BRIEF — Go through the data line by line from the top, retyping each exactly, and end with the line that contains "The starting antibody".

Stored entries
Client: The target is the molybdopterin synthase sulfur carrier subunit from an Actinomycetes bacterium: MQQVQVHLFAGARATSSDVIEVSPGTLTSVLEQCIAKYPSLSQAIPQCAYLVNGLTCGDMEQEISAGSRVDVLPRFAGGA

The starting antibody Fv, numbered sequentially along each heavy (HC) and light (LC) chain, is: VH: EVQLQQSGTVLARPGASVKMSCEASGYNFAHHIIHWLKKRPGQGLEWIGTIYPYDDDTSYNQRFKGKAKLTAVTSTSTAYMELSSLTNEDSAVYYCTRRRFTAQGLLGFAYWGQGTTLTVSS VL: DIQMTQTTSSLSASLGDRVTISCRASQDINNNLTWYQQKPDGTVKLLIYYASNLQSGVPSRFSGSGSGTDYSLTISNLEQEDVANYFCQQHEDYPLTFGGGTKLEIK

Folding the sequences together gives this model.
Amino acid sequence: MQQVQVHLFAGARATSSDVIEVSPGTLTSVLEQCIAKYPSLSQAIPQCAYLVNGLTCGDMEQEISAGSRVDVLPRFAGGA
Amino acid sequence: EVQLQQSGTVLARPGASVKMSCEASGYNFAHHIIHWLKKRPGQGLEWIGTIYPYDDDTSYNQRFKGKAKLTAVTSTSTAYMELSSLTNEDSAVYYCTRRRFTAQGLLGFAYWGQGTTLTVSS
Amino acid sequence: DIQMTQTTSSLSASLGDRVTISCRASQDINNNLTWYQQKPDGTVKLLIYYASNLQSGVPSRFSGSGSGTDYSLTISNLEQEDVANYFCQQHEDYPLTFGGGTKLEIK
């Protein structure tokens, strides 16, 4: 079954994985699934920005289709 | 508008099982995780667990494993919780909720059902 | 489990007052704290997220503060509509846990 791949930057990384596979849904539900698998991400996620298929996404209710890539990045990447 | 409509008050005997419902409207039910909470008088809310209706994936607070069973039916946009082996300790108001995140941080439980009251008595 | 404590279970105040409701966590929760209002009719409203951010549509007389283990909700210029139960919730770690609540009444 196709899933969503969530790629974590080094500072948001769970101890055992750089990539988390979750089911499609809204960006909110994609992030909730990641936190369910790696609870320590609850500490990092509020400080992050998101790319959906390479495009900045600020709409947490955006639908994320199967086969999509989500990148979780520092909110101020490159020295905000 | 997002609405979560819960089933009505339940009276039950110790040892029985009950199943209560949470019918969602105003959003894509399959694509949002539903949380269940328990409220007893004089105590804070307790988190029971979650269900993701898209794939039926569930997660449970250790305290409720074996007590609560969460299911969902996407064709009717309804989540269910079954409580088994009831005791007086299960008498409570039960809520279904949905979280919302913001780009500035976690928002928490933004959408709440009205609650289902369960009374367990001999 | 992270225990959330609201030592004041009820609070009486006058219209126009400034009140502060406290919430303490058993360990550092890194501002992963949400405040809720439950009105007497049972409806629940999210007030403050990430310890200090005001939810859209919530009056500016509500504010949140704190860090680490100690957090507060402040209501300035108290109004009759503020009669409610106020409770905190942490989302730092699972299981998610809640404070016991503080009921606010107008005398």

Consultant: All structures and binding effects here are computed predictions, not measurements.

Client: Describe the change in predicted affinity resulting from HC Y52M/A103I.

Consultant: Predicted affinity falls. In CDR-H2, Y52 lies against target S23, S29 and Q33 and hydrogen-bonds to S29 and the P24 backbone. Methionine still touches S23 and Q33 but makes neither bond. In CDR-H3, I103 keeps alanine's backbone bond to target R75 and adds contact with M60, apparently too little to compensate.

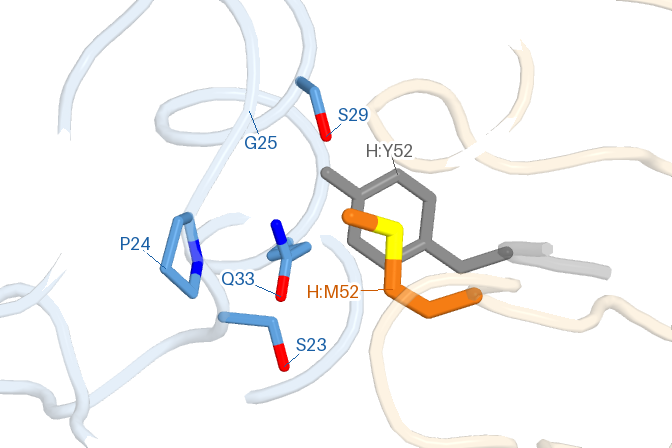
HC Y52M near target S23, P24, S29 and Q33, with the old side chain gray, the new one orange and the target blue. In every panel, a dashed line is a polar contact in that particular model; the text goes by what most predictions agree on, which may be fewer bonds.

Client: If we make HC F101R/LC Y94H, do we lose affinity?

RESPONSE AREA —
Client: The target is the molybdopterin synthase sulfur carrier subunit from an Actinomycetes bacterium: MQQVQVHLFAGARATSSDVIEVSPGTLTSVLEQCIAKYPSLSQAIPQCAYLVNGLTCGDMEQEISAGSRVDVLPRFAGGA

The starting antibody Fv, numbered sequentially along each heavy (HC) and light (LC) chain, is: VH: EVQLQQSGTVLARPGASVKMSCEASGYNFAHHIIHWLKKRPGQGLEWIGTIYPYDDDTSYNQRFKGKAKLTAVTSTSTAYMELSSLTNEDSAVYYCTRRRFTAQGLLGFAYWGQGTTLTVSS VL: DIQMTQTTSSLSASLGDRVTISCRASQDINNNLTWYQQKPDGTVKLLIYYASNLQSGVPSRFSGSGSGTDYSLTISNLEQEDVANYFCQQHEDYPLTFGGGTKLEIK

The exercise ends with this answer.